Documents: The following documentation is available on the company's website (investors.telenet.be) as of thirty (30) days prior to the general shareholders' meetings: the notice convening the annual and extraordinary general shareholders' meeting, the agenda and additional proposed resolutions or, if no resolutions are proposed, a commentary by the board of directors, updates of the agenda and proposed resolutions, in case of amendments to the agenda and proposed resolutions, the documents to be submitted to the annual and extraordinary general shareholders' meeting as referred to in the agendas of the respective meetings, a registration notice, the postal voting forms, and the proxy forms. Prior to the annual and extraordinary general shareholders' meeting, holders of securities of the company can also obtain at the registered office of the company (Liersesteenweg 4, 2800 Mechelen, Belgium), free of cost, a copy of this documentation.
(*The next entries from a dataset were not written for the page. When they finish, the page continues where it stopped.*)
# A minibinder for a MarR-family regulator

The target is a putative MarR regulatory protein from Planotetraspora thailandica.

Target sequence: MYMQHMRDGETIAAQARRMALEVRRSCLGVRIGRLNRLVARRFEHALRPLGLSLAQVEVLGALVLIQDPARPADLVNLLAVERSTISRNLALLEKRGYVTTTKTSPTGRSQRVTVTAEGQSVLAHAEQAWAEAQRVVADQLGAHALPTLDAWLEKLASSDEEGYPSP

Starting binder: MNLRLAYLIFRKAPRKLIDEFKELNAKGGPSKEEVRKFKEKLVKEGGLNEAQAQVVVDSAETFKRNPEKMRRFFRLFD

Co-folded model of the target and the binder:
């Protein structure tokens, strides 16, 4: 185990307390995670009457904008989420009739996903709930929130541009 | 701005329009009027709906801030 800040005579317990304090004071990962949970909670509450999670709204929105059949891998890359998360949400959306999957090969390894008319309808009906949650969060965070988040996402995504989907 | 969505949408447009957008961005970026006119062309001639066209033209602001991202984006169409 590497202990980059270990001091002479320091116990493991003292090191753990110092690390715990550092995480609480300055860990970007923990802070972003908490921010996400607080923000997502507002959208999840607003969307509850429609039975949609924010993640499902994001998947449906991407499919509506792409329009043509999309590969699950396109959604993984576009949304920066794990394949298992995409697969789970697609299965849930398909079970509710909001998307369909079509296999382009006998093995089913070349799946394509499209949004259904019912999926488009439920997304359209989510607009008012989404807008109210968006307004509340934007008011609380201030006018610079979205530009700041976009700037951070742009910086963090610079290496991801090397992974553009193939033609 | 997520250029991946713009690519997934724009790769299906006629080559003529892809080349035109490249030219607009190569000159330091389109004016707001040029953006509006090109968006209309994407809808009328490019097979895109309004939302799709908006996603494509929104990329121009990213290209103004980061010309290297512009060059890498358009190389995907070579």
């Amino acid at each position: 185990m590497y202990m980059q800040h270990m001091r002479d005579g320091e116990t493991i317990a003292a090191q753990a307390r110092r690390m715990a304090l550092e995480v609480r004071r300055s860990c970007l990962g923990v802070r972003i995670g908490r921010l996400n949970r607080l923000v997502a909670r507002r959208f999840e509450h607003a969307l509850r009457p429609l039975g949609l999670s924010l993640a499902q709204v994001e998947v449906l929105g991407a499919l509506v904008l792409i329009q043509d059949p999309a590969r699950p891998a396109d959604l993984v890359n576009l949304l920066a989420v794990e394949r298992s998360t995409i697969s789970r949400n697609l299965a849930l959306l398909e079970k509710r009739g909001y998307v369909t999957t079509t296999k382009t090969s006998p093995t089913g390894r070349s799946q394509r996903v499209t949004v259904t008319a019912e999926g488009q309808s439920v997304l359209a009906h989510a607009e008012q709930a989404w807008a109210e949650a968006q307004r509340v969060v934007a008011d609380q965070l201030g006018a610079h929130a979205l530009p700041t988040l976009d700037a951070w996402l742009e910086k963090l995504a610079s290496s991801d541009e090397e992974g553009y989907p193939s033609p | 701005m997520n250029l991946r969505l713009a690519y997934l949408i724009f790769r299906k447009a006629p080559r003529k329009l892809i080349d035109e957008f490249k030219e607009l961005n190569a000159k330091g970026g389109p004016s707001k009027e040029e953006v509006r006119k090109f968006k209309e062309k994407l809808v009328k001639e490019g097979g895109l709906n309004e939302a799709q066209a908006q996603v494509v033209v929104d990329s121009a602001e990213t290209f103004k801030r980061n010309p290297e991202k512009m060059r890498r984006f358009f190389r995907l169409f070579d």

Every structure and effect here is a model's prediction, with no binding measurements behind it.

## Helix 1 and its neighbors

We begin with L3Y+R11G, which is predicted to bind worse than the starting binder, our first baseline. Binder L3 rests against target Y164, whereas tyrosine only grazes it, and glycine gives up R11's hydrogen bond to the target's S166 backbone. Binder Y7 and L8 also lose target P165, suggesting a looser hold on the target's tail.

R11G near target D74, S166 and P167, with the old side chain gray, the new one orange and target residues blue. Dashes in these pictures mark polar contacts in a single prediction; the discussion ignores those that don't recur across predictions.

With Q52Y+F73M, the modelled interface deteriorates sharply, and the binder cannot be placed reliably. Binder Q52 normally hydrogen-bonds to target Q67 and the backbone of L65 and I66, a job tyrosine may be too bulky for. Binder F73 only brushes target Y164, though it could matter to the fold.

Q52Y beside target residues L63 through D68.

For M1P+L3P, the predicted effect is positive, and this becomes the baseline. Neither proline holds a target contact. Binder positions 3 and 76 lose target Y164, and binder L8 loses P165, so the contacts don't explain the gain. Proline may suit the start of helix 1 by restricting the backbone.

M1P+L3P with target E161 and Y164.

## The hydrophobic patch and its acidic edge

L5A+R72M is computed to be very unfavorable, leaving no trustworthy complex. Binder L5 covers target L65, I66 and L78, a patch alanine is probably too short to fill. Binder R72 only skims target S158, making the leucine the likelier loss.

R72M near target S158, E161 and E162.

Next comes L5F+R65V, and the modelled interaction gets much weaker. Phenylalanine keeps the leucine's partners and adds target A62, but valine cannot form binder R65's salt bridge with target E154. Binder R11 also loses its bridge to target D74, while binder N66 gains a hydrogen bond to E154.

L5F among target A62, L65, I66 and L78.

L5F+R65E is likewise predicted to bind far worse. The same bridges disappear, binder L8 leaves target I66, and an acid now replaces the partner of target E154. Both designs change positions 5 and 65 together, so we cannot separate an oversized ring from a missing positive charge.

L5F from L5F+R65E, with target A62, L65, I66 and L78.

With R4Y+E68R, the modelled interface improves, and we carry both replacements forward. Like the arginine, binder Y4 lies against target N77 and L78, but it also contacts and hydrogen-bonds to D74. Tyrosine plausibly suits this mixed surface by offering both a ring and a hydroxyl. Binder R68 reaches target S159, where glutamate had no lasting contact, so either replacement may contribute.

Access to the meeting room: The natural persons who attend the annual and extraordinary general shareholders' meeting in their capacity as owners of securities, holders of proxies or representatives of a legal entity must be able to provide evidence of their identity in order to be granted access to the meeting room. In addition, the representatives of legal entities must hand over the documents establishing their capacity as corporate representative or attorney-in-fact.